Last night was strange in a variety of ways. Firstly, B and I were completely exhausted - Friday and Saturday nights were late nights (in bed no earlier than midnight) and we were certainly feeling the brunt of the ensuing exhaustion. I was also coming down with something resembling a cold (dangit!) for the second time in three months - I am still on the couch and not 100% as of today. We were supposed to attend a cookout, to meet the university students with whom I will work closely next year in my new position; however, after attending an evening Mass and not feeling any better (if not worse), we elected to go home, order a pizza, and rent a movie (which happened to be The King's Speech!).
About three-quarters of the way through the movie (His Majesty King George VI and Lionel Logue were about to rehearse for the coronation in Westminster Abbey), I, without any particular reason, decided to log onto Facebook. It was there on the social networking site that I saw a flurry of status updates about someone not often thought about in my mind these days. These statuses were reporting a massively historical bit of news:
The United States had eliminated Osama bin Laden.
Immediately I relayed the news to B - who, understandably, was shocked. After all, it isn't every day that the major news networks are reporting that the United States has eliminated the most wanted terrorist in the world. We fumbled around with our remote controls (we have way too many!) and finally was able to reach a news station to see what exactly was going on. The coverage confirmed the flurry of Facebook statuses - the United States had raided the world's most wanted terrorist's luxury compound in a city north of the Pakistani capital city, and in a firefight, the man wanted for orchestrating the 9/11 attacks had been killed.
I didn't know what to think. At first, deep down, there was almost an excitement to the news, similar to when the United States had captured Saddam Hussein many years ago, thoughts of "we finally got him" and "it's about time" that swirled in my mind. Then, as we started to digest and process the news, calling our parents to make sure they had heard, I found myself trying to pray for the repose of his soul.
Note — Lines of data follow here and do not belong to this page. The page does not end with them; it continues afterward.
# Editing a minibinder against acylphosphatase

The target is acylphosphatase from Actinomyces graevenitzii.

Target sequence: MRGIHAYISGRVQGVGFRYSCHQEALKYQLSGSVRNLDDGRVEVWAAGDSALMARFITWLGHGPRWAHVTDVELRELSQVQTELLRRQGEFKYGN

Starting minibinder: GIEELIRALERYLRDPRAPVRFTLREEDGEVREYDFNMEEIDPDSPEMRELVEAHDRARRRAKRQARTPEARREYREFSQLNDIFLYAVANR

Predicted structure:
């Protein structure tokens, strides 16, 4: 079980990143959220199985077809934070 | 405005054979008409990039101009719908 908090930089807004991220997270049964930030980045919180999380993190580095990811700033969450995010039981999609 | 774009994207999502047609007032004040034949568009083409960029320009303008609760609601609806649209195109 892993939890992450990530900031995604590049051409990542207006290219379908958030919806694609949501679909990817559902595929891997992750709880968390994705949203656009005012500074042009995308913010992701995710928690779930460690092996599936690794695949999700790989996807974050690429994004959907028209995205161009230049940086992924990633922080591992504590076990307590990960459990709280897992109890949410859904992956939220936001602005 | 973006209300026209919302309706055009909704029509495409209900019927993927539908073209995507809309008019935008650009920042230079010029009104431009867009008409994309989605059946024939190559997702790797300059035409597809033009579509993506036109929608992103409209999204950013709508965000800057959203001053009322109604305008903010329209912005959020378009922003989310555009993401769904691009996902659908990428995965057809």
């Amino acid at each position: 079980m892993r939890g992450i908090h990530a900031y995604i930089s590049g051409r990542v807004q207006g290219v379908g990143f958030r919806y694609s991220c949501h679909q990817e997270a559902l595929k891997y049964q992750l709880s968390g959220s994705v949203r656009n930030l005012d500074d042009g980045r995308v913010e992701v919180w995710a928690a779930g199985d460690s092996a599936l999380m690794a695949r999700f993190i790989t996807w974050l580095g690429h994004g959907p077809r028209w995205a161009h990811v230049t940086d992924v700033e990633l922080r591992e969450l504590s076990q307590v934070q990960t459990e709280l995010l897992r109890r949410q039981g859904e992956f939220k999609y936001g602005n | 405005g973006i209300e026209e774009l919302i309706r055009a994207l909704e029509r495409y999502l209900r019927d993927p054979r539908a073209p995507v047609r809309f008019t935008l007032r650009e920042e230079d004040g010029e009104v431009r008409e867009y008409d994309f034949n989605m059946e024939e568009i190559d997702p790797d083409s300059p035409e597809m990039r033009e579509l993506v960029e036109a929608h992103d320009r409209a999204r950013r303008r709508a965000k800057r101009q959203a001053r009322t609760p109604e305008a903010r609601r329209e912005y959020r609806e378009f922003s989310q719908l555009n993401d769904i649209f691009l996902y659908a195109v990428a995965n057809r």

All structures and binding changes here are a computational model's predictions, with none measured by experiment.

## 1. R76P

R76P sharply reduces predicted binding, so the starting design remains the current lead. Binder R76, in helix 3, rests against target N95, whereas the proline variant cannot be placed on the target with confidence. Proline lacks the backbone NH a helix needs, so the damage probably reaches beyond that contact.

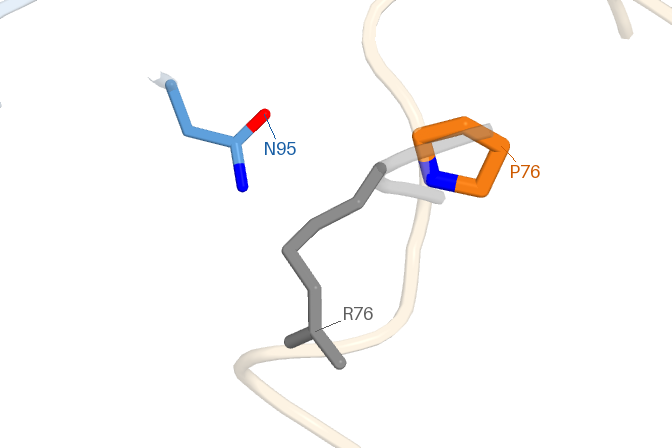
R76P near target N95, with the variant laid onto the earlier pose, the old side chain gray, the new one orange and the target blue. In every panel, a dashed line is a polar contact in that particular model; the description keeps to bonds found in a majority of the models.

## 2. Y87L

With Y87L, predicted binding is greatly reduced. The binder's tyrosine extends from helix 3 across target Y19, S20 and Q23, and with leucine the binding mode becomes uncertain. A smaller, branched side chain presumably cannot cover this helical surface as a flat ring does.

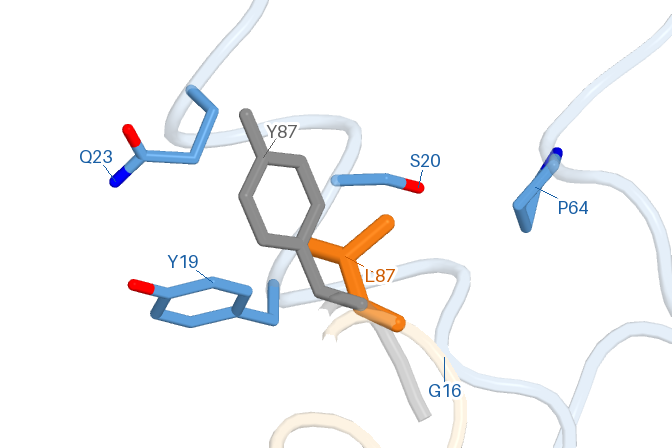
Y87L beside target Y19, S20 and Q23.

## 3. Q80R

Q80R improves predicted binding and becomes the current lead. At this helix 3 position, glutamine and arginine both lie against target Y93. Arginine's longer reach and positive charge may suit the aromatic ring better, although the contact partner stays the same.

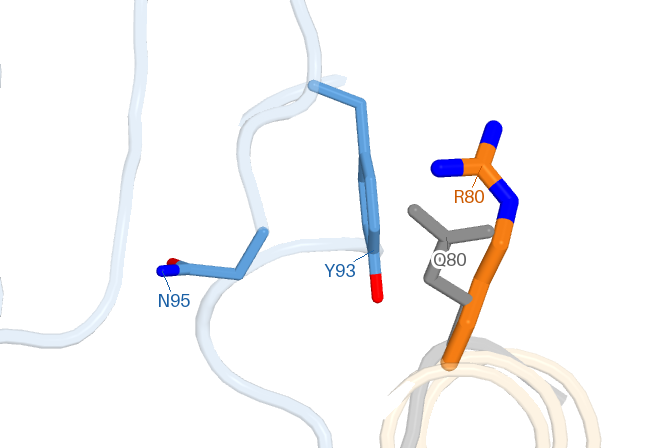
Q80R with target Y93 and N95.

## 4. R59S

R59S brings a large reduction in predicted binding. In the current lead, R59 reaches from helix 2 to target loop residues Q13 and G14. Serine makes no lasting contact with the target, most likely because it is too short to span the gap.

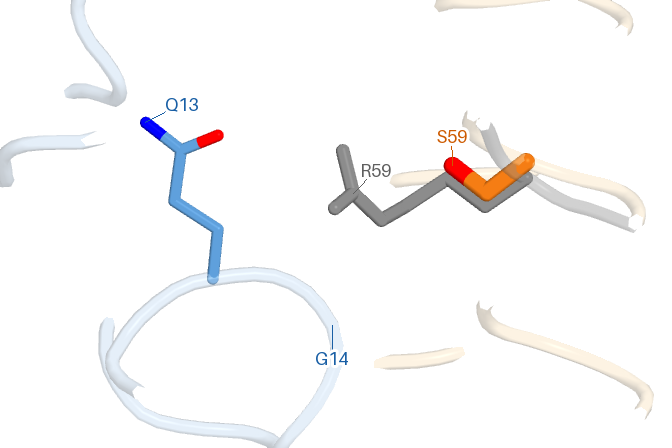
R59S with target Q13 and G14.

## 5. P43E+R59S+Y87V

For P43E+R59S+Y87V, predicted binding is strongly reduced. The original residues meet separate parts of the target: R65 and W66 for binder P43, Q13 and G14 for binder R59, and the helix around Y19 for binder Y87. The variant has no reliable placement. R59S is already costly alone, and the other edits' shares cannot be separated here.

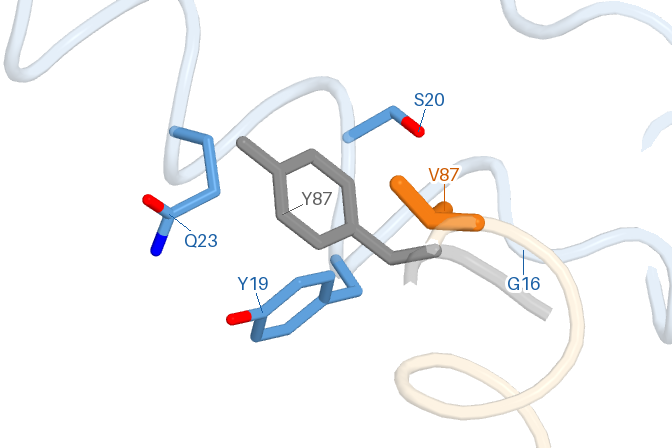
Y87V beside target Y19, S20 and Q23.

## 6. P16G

I remember a particular moment of solitude before the President's address to the nation where I finally realized that bin Laden, like all of us someday, came face-to-face with God, the Just Judge, and needed to answer for the doings of his life. And in that moment, I feared for his soul and tried, albeit poorly, to ask God's mercy through a series of silent Hail Mary's.
Let me tell you - it was difficult. The memories of September 11th remain palpable to me - I recall watching the news footage of the anniversary of the attacks last fall and my heart still aching for those who perished in a fiery grave on that clear September day. I remember sobbing into my mother's shoulder the night after the attacks, as the news coverage continued incessantly and as lower Manhattan continued to smolder. I remember writing busily in my journal in the following days, and I know that in my fifteen-year-old immaturity, I had a few choice words for Osama bin Laden as I tried to process my thoughts. So, last night, to attempt to pray and ask God's mercy on this man was a difficult task.
And then I watched the ensuing celebrations around the United States - places like the White House, Ground Zero, and Times Square, where hundreds gathered to celebrate the death of this man. And I know that my fifteen-year-old self from September of 2001 would have joined in the revelry and celebrated robustly what the media and politicians have dubbed "a decisive victory in the War on Terror." To be honest, as I watched the celebrations ensue, my stomach was uneasy. It is one thing to celebrate patriotism and be proud of our America, it is quite another to celebrate that patriotism in the wake of a man's death. I agree wholeheartedly that Osama bin Laden has caused devastating agony to the citizens of the United States. The actions of al-Qaeda and its influence on America will be written about for ages to come. Yet, as Americans, we should not be treating this moment in history as if we won the big game. Our lack of decorum in recognizing bin Laden's death was difficult for me to watch - and B and I agreed that the footage of the celebrations could ultimately be damaging for the United States in the wider Arab world community. Indeed, this is a defining moment in American history - but to rejoice in this man's death is not, in my humble estimation, the way to go about these things.
This is truly one of those moments where the teachings of our Lord are so very difficult. Jesus knew what he was saying when he instructed the disciples (and us) to "love your enemies, and pray for those who persecute you." It is something that I - and the rest of the United States - very much need to take to heart.